Mental stress on the rise

The level of mental stress has gone up to an unprecedented level during the last 40 years under the impact of major changes in Saudi society.
Addressing a press conference here yesterday, Abdullah Al-Subaie, one of the key researchers supervising the first Saudi national health and stress survey (SNHSS), attributed the trend to various factors, including competition, social and family problems, which were also aggravated by the era of globalization, which has made citizens vulnerable to a higher degree of mental stress than in the past.
Al-Subaie, who is a professor at King Saud University in the psychiatry division, said modern life is full of deadlines, frustration and demands, but noted that stress is not always bad, adding that it can help in performance under pressure.
As a result, Saudis are facing psychological and other health problems pushing up the cost of health care, said Al-Subaie on the launch of the second phase of the survey.
He said people are facing work-related stress with symptoms such as aches and pains, diarrhea or constipation, nausea, dizziness, chest pain, rapid heartbeat, agitation, an inability to relax, a sense of loneliness, sleeping too much or too little and isolating oneself from others.
“The main objective of this study is to estimate the percentage of health disorders in the different regions of the Kingdom and to measure the magnitude of the problem, as well as methods of treatment and obstacles that prevent access to medical care,” he added.
Speaking on the occasion, Sultan Al-Sedairy, CEO of the Prince Salman Center for Disability Research (PSCDR), said the program is being conducted for the first time in the country. It has been sponsored by the PSCDR in Riyadh, the Ministry of Health, the King Faisal Specialist Hospital and Research Center, the Department of Statistics and Information at the Ministry of Economy and Planning, the Ministry of Social Affairs, and King Saud University, in cooperation with global institutions such as World Health Organization, Harvard University and the University of Michigan.
The survey began three years ago in Saudi Arabia. Iraq and Lebanon already conducted the survey with 29 other countries. Saudi Arabia is the 30th country to conduct it, according to Yasmin Al-Tawaijri, researcher and a key pioneer of the Saudi team. It was previously conducted by the Harvard University and Michigan with the cooperation of the WHO. She said: “In our case, we have to start from scratch because of the social and environment difference of every country.”
The survey is considered an important nationwide study that provides a vision for clinicians and health policymakers to establish health services in Saudi Arabia.
Outlining the objectives of the program, Al-Subaie told Arab News: “This kind of research aims mainly at the development of the psychological health services in the KSA. The purpose of this study is represented in the identification of health problems in the Kingdom of Saudi Arabia, as well as the methodology of treatment and obstacles that hinder access to medical care, in addition to the evaluation of the standard of disability resulting from these disorders.”

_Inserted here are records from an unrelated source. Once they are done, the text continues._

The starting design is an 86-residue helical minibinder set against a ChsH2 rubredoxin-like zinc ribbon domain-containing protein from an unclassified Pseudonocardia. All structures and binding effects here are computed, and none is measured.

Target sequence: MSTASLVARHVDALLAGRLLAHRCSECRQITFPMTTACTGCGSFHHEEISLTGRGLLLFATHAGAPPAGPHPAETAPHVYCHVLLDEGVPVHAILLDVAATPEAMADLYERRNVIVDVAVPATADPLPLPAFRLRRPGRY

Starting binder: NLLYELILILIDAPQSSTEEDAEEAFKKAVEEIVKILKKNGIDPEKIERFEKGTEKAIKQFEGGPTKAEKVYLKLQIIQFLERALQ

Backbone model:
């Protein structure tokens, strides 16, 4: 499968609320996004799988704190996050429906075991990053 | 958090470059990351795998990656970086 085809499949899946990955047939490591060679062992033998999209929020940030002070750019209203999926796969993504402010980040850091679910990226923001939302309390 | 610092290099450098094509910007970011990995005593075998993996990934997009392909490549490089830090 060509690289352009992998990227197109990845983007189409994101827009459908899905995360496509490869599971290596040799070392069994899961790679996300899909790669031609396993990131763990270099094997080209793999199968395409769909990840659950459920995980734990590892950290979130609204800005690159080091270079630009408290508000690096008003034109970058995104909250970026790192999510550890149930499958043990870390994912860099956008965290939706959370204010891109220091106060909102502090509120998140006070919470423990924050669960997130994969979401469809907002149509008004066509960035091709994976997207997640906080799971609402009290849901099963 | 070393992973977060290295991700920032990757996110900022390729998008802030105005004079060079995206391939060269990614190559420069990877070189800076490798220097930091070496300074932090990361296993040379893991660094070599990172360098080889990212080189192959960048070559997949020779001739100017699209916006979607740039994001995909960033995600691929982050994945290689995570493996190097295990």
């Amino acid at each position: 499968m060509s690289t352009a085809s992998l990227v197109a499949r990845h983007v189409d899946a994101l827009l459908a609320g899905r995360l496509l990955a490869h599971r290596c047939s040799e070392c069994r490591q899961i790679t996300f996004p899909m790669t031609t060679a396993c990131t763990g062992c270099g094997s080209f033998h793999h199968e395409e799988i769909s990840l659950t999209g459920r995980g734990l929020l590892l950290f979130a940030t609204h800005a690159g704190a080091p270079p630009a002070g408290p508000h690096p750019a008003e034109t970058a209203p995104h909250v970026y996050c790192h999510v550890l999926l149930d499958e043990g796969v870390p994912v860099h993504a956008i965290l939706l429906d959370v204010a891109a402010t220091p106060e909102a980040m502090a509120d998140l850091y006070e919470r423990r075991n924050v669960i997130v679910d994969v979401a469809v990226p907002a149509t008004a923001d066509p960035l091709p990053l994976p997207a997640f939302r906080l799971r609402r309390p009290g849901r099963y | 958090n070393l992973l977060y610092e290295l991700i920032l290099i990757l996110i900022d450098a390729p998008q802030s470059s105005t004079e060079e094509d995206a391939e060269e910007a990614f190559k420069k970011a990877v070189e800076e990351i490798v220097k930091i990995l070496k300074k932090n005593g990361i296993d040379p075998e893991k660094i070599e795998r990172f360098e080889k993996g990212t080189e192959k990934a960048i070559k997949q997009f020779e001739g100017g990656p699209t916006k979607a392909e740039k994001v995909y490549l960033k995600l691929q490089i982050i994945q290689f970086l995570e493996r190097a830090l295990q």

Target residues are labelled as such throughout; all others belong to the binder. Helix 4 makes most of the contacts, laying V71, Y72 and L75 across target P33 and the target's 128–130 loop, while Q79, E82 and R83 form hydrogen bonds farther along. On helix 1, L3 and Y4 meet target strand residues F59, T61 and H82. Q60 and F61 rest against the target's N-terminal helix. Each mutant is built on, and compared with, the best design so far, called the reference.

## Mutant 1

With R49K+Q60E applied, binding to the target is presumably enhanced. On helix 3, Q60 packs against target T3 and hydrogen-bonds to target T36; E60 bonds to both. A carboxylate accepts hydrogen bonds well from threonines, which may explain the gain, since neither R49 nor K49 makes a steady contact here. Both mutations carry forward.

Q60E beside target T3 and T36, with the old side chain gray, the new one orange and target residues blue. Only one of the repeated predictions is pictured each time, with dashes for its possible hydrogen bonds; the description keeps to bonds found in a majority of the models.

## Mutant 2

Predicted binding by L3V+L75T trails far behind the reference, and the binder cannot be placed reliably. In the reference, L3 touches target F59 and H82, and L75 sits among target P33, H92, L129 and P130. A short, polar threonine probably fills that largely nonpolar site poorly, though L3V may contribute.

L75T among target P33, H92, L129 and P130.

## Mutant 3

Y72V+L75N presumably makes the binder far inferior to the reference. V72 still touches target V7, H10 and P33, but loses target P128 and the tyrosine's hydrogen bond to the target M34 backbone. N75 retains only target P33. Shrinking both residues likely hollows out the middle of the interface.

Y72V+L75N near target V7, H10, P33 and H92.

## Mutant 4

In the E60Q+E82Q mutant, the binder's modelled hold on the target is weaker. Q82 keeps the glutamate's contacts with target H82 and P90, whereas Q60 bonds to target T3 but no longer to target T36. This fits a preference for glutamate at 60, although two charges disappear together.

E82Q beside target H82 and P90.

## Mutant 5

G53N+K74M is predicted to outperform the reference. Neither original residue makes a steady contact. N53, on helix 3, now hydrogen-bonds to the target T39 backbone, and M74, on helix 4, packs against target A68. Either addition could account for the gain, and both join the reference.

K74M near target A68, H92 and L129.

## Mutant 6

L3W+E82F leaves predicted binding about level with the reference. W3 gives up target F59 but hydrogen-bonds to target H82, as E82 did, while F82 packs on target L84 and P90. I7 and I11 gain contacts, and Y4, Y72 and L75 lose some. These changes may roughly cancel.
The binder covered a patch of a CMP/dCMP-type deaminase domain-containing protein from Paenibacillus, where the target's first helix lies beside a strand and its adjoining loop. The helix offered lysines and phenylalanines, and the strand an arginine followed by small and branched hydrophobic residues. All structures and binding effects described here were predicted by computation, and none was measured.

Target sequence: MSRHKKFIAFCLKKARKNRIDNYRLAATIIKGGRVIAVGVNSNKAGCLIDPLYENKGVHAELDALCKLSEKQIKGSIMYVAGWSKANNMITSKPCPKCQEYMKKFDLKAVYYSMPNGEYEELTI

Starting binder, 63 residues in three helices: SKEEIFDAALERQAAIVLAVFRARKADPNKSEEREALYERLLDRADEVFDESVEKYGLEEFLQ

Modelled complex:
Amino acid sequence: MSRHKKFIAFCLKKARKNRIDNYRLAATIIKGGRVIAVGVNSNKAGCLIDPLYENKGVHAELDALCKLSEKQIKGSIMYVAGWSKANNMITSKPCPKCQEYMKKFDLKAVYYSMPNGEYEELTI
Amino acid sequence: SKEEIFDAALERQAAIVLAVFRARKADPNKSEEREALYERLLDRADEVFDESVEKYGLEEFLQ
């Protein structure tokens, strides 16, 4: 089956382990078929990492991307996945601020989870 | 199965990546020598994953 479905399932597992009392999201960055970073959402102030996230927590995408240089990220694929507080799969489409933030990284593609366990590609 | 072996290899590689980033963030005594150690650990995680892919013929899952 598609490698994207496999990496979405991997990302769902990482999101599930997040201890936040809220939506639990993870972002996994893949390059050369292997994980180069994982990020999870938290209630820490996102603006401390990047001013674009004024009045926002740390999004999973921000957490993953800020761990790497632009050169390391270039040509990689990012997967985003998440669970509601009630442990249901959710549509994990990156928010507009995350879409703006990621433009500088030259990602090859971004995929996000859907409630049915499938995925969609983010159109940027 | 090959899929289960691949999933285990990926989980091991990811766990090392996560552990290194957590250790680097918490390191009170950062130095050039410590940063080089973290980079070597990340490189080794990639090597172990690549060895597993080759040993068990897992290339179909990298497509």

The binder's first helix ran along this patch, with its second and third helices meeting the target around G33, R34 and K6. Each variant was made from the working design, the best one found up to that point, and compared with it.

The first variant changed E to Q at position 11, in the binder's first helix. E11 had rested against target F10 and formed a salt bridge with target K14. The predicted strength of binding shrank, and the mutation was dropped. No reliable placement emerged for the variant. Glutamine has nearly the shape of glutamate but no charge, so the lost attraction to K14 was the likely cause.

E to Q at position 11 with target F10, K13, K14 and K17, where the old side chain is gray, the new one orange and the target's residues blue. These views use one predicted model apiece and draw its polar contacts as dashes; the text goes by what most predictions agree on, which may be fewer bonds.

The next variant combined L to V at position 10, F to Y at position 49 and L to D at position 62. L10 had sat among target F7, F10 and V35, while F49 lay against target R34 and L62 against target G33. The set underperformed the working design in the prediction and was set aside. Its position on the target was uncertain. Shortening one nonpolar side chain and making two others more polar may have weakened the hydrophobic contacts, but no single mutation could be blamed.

He added: “We aim at bridging the gap between knowing the size of the problem and what best solutions should be used to overcome it — a huge gap that can only be closed through stronger partnership, greater collaboration between institutions and increased funding.”
Mona Shahab, the program manager, said the SNHSS is a community-based survey which will be conducted among a cross-section of Saudi society in urban and rural areas. It will be a random selection of 10,000 Saudi respondents, both male and female, in the 15-65 age group. The sample will cover 13 regions in the Kingdom. Face-to-face interviews will be conducted by teams from the Ministry of Health that have been trained and certified.
She said they have conducted the main interview with 1,111 individuals in Makkah Province, 339 in Riyadh and 358 in the Eastern Province since January this year. They hope to meet the target of 7,000 by December.